**LISTED RECORDS:**
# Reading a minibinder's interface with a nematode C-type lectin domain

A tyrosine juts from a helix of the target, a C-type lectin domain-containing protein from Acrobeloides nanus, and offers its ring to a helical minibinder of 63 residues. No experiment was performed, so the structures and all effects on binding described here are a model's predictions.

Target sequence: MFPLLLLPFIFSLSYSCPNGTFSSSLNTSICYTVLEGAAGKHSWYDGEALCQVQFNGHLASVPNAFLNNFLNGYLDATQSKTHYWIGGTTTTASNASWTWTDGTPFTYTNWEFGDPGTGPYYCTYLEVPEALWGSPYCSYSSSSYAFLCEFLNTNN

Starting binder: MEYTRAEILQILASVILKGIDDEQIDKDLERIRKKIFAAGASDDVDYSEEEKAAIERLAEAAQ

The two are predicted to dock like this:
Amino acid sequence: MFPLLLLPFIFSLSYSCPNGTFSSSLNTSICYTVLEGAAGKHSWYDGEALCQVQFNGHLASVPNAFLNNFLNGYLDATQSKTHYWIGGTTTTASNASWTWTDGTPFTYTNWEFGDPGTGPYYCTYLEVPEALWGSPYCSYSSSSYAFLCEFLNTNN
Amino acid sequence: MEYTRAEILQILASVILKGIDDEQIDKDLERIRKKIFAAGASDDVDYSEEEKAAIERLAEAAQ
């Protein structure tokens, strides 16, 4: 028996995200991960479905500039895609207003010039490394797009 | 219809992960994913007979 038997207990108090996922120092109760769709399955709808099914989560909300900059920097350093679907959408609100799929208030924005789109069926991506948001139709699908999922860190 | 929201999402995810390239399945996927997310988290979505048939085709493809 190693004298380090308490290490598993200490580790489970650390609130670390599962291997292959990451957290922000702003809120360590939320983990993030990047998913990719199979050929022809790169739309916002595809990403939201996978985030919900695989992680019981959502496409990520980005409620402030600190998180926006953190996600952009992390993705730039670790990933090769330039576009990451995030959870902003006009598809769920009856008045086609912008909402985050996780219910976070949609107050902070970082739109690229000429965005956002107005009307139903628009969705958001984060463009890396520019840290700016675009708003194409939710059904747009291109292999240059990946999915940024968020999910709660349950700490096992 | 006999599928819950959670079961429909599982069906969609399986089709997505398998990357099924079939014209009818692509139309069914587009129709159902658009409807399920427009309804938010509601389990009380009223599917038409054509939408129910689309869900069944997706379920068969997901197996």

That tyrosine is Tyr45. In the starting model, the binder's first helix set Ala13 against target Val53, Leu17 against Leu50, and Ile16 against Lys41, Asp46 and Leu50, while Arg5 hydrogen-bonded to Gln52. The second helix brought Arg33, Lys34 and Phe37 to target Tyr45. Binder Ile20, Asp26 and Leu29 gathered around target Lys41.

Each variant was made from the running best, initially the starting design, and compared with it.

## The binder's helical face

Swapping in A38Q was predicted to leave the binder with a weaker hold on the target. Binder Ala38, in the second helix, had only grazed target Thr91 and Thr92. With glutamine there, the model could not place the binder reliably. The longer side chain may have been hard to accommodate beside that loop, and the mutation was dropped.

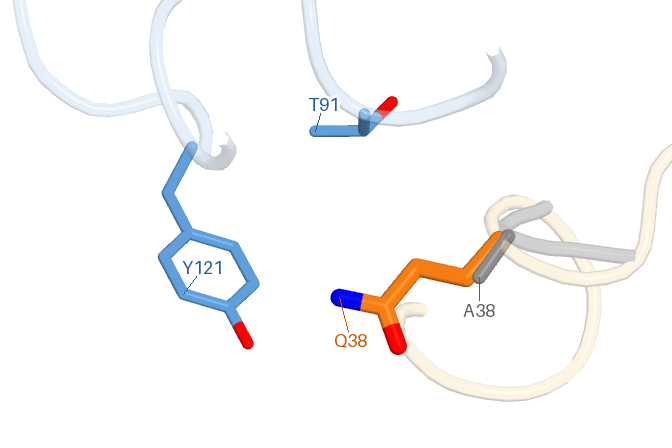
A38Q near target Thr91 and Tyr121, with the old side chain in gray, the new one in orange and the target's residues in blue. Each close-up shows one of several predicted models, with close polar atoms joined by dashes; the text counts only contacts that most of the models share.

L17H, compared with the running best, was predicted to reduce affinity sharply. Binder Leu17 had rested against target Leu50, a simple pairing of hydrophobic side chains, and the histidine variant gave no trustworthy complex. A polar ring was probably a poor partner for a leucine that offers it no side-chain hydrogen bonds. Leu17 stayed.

**WHAT YOU ARE ASKED TO DO:** Pictures stay out of this copy. Retype exactly the lines from the one with "Swapping in A38Q" through the last line of the data, both ends included, and nothing more.

**RESULT OF THIS EXERCISE:**
Swapping in A38Q was predicted to leave the binder with a weaker hold on the target. Binder Ala38, in the second helix, had only grazed target Thr91 and Thr92. With glutamine there, the model could not place the binder reliably. The longer side chain may have been hard to accommodate beside that loop, and the mutation was dropped.

A38Q near target Thr91 and Tyr121, with the old side chain in gray, the new one in orange and the target's residues in blue. Each close-up shows one of several predicted models, with close polar atoms joined by dashes; the text counts only contacts that most of the models share.

L17H, compared with the running best, was predicted to reduce affinity sharply. Binder Leu17 had rested against target Leu50, a simple pairing of hydrophobic side chains, and the histidine variant gave no trustworthy complex. A polar ring was probably a poor partner for a leucine that offers it no side-chain hydrogen bonds. Leu17 stayed.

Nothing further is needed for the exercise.